## Prompt
Search the entries below for the word "antibody" and copy each line that has it.

(Items listed in a dataset)
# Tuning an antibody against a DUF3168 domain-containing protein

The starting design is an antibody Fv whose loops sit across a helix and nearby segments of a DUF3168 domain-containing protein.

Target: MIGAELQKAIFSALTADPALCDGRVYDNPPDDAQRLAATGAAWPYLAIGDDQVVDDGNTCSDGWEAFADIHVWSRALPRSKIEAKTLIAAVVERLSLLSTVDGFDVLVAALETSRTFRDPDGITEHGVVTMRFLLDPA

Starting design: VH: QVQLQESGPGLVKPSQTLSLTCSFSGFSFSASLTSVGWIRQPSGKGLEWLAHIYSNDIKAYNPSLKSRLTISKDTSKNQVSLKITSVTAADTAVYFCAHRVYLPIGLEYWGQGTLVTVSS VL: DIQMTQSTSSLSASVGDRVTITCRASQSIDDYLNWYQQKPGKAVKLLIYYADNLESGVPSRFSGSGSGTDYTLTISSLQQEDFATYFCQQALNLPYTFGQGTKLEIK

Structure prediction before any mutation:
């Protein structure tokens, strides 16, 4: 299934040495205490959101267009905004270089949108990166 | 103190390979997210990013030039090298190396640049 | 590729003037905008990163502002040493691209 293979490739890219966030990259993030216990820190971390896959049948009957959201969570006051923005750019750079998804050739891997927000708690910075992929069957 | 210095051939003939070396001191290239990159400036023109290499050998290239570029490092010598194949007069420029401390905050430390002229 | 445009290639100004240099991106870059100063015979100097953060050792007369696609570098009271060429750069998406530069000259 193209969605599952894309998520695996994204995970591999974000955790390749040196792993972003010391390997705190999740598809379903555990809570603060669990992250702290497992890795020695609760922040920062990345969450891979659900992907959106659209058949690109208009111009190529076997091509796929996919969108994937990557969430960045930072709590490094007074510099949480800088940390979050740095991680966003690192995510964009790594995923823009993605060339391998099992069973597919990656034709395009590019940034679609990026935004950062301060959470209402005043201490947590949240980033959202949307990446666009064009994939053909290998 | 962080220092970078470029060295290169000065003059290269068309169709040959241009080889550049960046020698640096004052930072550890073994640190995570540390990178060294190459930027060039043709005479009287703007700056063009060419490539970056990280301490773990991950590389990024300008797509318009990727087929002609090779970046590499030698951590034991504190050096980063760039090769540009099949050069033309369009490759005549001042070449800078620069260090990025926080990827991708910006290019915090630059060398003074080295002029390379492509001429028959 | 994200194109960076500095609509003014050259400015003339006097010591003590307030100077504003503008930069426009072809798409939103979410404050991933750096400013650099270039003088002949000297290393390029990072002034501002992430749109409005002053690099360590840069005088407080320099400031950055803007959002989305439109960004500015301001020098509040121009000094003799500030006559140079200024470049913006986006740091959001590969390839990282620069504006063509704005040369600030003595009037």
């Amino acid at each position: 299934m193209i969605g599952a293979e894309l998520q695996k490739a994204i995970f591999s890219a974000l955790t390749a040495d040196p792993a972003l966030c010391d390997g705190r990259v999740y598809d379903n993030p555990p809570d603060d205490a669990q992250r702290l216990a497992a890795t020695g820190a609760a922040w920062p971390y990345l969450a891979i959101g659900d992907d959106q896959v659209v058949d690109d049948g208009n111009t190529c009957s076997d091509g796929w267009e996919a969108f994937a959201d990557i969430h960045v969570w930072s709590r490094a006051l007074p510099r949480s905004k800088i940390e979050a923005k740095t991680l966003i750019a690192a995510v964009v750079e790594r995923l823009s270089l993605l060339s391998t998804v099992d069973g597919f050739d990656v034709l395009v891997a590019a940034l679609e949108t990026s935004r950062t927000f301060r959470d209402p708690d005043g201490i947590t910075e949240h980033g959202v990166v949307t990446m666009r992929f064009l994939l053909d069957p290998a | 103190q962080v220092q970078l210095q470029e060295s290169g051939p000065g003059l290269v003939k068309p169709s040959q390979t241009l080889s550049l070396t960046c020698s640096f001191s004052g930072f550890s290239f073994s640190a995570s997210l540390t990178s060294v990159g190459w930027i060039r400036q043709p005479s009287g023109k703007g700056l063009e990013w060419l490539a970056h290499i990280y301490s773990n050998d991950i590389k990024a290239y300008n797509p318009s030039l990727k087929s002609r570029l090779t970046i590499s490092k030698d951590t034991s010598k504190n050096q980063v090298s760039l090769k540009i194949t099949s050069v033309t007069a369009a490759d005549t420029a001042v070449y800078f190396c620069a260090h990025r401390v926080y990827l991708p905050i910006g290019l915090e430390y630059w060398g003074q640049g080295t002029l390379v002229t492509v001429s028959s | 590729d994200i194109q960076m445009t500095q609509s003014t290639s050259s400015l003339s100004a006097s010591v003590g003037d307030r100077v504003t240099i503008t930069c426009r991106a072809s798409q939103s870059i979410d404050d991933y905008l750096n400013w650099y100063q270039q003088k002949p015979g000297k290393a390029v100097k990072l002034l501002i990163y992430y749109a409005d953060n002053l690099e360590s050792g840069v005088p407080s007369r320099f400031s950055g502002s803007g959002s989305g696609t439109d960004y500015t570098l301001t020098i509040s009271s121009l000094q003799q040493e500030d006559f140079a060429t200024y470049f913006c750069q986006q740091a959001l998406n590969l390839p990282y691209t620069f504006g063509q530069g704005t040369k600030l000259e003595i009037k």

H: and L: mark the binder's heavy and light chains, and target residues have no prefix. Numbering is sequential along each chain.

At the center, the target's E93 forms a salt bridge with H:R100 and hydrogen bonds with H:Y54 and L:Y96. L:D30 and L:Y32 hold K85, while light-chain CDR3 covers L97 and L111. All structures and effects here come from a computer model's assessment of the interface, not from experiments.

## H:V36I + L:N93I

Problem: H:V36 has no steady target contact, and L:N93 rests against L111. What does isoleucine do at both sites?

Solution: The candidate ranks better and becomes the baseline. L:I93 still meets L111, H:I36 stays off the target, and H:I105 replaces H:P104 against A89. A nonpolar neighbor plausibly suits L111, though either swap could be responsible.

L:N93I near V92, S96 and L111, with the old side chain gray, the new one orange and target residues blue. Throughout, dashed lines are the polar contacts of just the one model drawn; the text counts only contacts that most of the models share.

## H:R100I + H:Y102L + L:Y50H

## Solved exercise
# Tuning an antibody against a DUF3168 domain-containing protein
The starting design is an antibody Fv whose loops sit across a helix and nearby segments of a DUF3168 domain-containing protein.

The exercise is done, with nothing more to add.